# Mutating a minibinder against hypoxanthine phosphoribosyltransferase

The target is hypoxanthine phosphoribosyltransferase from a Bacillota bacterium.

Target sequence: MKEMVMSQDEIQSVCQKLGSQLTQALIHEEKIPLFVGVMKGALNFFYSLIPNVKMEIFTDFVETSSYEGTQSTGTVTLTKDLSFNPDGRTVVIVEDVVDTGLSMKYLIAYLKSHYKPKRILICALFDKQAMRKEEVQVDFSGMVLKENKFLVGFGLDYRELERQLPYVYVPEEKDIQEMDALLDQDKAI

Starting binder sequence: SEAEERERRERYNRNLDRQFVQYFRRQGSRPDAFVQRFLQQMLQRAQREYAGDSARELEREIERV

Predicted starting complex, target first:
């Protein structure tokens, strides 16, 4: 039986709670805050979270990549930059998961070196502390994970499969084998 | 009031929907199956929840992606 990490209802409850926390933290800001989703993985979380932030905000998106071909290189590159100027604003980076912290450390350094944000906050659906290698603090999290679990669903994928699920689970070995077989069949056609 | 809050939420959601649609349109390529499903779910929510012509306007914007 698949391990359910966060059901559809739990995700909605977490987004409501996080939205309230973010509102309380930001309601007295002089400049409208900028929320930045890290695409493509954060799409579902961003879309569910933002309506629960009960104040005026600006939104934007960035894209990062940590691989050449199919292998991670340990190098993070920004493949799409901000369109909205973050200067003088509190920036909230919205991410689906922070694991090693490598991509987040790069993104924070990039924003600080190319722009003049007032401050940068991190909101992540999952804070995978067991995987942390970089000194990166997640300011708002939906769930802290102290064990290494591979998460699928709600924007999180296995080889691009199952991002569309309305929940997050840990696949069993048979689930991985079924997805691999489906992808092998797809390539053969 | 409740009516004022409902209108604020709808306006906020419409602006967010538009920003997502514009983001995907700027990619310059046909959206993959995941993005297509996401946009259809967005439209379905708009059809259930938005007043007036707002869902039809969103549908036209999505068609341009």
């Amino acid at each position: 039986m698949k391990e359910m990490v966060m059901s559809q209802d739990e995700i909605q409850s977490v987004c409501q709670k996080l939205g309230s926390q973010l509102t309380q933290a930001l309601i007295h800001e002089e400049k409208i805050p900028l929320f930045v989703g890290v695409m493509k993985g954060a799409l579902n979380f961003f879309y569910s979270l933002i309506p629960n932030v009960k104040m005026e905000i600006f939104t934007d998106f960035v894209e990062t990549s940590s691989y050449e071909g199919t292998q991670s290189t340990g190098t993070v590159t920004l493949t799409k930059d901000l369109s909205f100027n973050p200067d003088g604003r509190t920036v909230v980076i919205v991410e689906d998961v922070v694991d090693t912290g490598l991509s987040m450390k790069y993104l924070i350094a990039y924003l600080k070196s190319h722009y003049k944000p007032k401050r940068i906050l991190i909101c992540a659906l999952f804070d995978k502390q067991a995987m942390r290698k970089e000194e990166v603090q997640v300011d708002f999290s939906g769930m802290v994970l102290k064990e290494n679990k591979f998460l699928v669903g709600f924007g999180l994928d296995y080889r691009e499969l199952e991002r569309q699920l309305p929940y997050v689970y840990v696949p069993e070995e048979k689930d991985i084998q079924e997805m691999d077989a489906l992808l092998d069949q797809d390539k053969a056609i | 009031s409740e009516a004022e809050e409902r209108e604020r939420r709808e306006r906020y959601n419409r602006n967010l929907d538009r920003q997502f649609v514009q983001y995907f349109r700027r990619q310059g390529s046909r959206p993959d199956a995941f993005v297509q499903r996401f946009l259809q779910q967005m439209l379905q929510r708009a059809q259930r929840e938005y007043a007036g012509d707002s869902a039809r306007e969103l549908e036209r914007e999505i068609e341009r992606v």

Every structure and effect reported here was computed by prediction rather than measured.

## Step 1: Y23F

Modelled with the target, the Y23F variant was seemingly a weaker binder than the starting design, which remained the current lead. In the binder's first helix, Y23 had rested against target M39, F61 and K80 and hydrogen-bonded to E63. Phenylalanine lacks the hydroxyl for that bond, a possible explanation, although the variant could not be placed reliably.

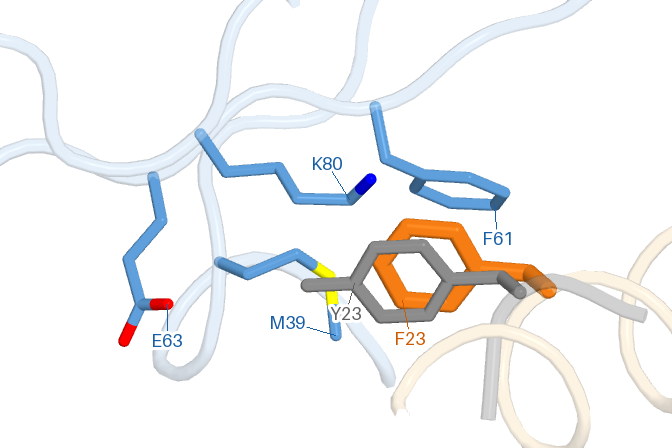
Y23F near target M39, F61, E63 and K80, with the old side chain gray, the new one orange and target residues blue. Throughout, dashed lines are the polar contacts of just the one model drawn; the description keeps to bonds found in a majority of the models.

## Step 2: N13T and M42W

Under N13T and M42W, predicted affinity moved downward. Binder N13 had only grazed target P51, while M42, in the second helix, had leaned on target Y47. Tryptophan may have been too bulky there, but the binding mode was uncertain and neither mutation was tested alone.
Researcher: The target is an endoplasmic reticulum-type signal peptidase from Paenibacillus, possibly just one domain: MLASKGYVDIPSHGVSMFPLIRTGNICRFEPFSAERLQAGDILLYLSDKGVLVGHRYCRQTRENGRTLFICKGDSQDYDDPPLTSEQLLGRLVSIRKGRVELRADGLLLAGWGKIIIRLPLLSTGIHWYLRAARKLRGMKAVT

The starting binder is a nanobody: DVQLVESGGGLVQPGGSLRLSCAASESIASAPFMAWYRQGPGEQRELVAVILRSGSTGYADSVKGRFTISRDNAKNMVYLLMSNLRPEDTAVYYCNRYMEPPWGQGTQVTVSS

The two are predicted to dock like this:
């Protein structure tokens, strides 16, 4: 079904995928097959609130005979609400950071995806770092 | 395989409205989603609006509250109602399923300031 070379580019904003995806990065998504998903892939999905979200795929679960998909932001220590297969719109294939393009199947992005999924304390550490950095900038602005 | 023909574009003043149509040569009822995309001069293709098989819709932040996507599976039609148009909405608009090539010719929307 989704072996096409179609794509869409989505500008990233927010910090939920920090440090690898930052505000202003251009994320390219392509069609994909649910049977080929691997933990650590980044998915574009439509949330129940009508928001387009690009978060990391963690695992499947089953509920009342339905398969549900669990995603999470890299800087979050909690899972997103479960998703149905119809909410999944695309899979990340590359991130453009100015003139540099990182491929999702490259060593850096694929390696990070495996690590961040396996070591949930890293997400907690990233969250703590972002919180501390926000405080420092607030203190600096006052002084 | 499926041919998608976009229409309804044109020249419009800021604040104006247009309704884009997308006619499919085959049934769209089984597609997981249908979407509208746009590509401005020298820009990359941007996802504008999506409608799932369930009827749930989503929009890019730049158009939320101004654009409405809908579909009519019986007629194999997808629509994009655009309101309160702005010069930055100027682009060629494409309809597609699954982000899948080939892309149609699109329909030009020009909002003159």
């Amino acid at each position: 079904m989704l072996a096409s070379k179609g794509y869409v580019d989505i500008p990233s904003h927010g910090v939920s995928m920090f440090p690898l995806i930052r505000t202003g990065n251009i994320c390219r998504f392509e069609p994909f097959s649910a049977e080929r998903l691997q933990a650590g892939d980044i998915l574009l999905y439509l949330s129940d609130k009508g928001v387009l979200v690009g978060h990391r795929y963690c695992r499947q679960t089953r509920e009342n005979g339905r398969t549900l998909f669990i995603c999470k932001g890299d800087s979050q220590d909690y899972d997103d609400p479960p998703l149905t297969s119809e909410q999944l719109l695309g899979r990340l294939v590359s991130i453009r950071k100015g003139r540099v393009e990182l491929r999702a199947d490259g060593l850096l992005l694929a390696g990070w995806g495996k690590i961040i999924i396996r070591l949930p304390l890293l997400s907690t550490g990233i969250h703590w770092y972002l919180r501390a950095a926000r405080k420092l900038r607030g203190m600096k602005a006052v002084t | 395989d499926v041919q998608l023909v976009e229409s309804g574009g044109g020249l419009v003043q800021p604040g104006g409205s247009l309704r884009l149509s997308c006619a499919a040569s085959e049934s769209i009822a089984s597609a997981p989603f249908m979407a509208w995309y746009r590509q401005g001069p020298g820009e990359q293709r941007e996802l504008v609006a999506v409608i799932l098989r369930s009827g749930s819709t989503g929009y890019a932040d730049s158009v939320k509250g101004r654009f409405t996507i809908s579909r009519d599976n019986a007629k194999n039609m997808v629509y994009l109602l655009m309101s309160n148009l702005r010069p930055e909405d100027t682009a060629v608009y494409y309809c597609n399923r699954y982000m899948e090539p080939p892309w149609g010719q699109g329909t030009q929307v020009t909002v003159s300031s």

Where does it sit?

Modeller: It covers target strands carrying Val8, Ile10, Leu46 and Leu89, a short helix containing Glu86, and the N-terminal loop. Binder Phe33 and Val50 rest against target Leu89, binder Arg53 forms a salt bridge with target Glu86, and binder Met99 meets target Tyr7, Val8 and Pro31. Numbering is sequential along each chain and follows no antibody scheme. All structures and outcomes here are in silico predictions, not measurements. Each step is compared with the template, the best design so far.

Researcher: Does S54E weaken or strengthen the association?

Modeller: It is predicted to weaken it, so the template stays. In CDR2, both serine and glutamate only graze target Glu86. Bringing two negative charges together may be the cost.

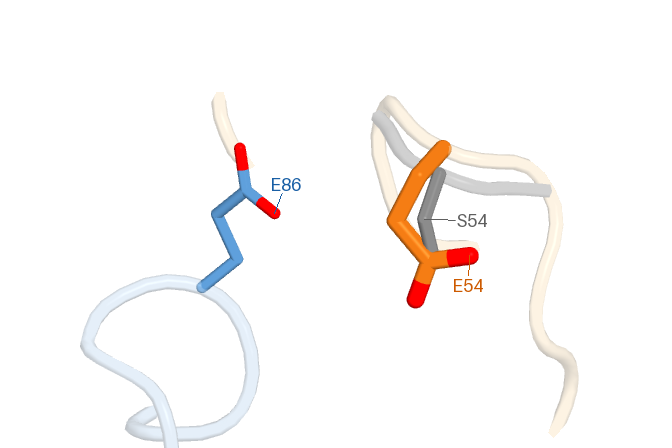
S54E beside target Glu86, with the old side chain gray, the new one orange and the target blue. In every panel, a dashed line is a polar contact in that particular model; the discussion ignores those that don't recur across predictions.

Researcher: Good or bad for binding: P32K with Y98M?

++++

## Work to complete
Beginning at the line with "## Step 2: N13T and M42W" and ending at the line with "The starting binder", reproduce each line of the data above exactly, and add no other lines.

## Response area
## Step 2: N13T and M42W

Under N13T and M42W, predicted affinity moved downward. Binder N13 had only grazed target P51, while M42, in the second helix, had leaned on target Y47. Tryptophan may have been too bulky there, but the binding mode was uncertain and neither mutation was tested alone.
Researcher: The target is an endoplasmic reticulum-type signal peptidase from Paenibacillus, possibly just one domain: MLASKGYVDIPSHGVSMFPLIRTGNICRFEPFSAERLQAGDILLYLSDKGVLVGHRYCRQTRENGRTLFICKGDSQDYDDPPLTSEQLLGRLVSIRKGRVELRADGLLLAGWGKIIIRLPLLSTGIHWYLRAARKLRGMKAVT

The starting binder is a nanobody: DVQLVESGGGLVQPGGSLRLSCAASESIASAPFMAWYRQGPGEQRELVAVILRSGSTGYADSVKGRFTISRDNAKNMVYLLMSNLRPEDTAVYYCNRYMEPPWGQGTQVTVSS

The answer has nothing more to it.